Growing Old And Signing Treaties

This past weekend, Alpa Chino and I had a serious, mostly, conversation about maturity. We both reached the conclusion that we are adults now (it may surprise some of you that we had not already established this) and that it is time we began acting like adults in a relationship.

I'll share some examples of the ways, I think, our relationship was/is lacking in "maturity".

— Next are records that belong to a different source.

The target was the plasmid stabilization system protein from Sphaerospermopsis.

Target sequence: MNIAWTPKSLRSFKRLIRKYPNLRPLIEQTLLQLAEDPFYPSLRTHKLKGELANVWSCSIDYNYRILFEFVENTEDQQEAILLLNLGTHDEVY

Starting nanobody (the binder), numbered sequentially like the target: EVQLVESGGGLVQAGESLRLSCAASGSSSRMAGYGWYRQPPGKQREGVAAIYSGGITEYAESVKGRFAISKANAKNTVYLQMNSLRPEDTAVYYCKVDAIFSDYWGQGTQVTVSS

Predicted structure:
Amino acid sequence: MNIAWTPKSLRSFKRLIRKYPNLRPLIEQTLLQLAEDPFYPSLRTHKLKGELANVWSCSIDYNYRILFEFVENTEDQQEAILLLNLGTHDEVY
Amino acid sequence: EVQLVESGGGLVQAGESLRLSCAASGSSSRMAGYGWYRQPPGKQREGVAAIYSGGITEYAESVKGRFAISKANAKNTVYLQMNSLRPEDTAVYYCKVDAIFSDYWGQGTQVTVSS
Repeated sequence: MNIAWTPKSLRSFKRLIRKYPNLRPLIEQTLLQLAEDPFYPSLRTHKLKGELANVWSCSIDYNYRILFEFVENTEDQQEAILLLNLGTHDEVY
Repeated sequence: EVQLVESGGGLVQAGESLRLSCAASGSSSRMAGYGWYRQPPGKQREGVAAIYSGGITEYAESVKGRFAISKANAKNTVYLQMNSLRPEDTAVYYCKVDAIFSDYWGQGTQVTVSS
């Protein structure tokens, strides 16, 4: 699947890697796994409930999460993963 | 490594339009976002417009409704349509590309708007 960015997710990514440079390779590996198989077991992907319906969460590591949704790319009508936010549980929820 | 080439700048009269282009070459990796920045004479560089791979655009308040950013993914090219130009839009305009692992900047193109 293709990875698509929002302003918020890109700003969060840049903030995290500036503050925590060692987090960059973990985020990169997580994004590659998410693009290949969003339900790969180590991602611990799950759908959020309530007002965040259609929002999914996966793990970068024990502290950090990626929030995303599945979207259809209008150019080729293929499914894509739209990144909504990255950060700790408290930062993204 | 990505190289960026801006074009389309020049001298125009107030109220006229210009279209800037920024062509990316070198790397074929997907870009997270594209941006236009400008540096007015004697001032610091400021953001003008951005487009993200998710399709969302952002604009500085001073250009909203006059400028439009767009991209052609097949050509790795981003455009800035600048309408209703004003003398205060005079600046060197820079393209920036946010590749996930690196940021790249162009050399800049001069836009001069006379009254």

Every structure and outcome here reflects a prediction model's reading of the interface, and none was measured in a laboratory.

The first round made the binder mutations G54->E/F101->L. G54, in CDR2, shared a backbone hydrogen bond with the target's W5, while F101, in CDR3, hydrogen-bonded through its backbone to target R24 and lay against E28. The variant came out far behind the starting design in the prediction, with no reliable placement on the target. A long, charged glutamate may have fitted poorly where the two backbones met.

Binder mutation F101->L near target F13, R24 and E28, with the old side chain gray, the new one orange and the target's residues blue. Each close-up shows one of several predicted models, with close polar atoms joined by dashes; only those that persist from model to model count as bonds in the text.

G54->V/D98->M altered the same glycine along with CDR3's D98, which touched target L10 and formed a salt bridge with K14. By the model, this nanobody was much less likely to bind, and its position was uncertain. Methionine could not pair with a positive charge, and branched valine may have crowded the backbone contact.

I sometimes pinch his cheeks for no reason, and I mean the cheeks on his face mind you. We'll be sitting on the couch, watching TV or something, and then all of a sudden I'll reach over and pinch! I know that this annoys him but he lets me get away with it--sometimes. Other times he attempts to tickle me to death in retribution and I am very ticklish so this usually leaves me gasping for breath. Also, he frequently refers to me as "dingbat" while I use terms like "barawo" or "ode". Sometimes ALL these things happen in the order that I have just described.

For reasons still unknown to me, this weekend I decided--and he agreed--that we should exclude certain words, actions, and phrases (such as the infamous "You'll be just fine" which has begun to irritate even Mogaji) from our vocabulary.

We talked about it the way some couples might discuss a prenuptial agreement. I agreed to cease and desist any and all cheek pinching. He agreed to allow me to continue to call him "pookie"--at least I think he agreed. Before you say "aww", I would never call him "pookie" in public lest he lose some "manliness points". Although by writing this I guess I have called him "pookie" in public. But its all good since most of you don't know who he is. Also, there will be no more use of the terms "dingbat", "ode", or "barawo" by either party.

There are other points to the "treaty" but there's no need to go into all of it.

This got me thinking about Chuck and Blair's "treaty" a few weeks ago on the Gossip Girl episode War At The Roses
I'm glad we reached an agreement. Most of the "immaturity" that needs weeding out from our relationship is because we were friends long before any of the "serious stuff" cropped up. Its mostly residual "friend play" from our pre-relationship days when we were younger and it was okay to do certain things.

When this relationship moved past the "friend" stage and we became "official", nothing really changed. Well...a few things changed, but the core of our relationship remained the same based on a very tight friendship. However, that core has since been upgraded with all the things involved with being in a "serious relationship" and we just need to reflect that.

I don't know if I'm explaining this properly.

The fact is, we are old and we are way past that "friends" stage in our relationship. Planning to move in together, attending family events, relocating for each other, those are not the acts of people who still jokingly call each other "barawo".

Of course this does not mean that we are going to lose all of the fun in the relationship, its just going to change a bit.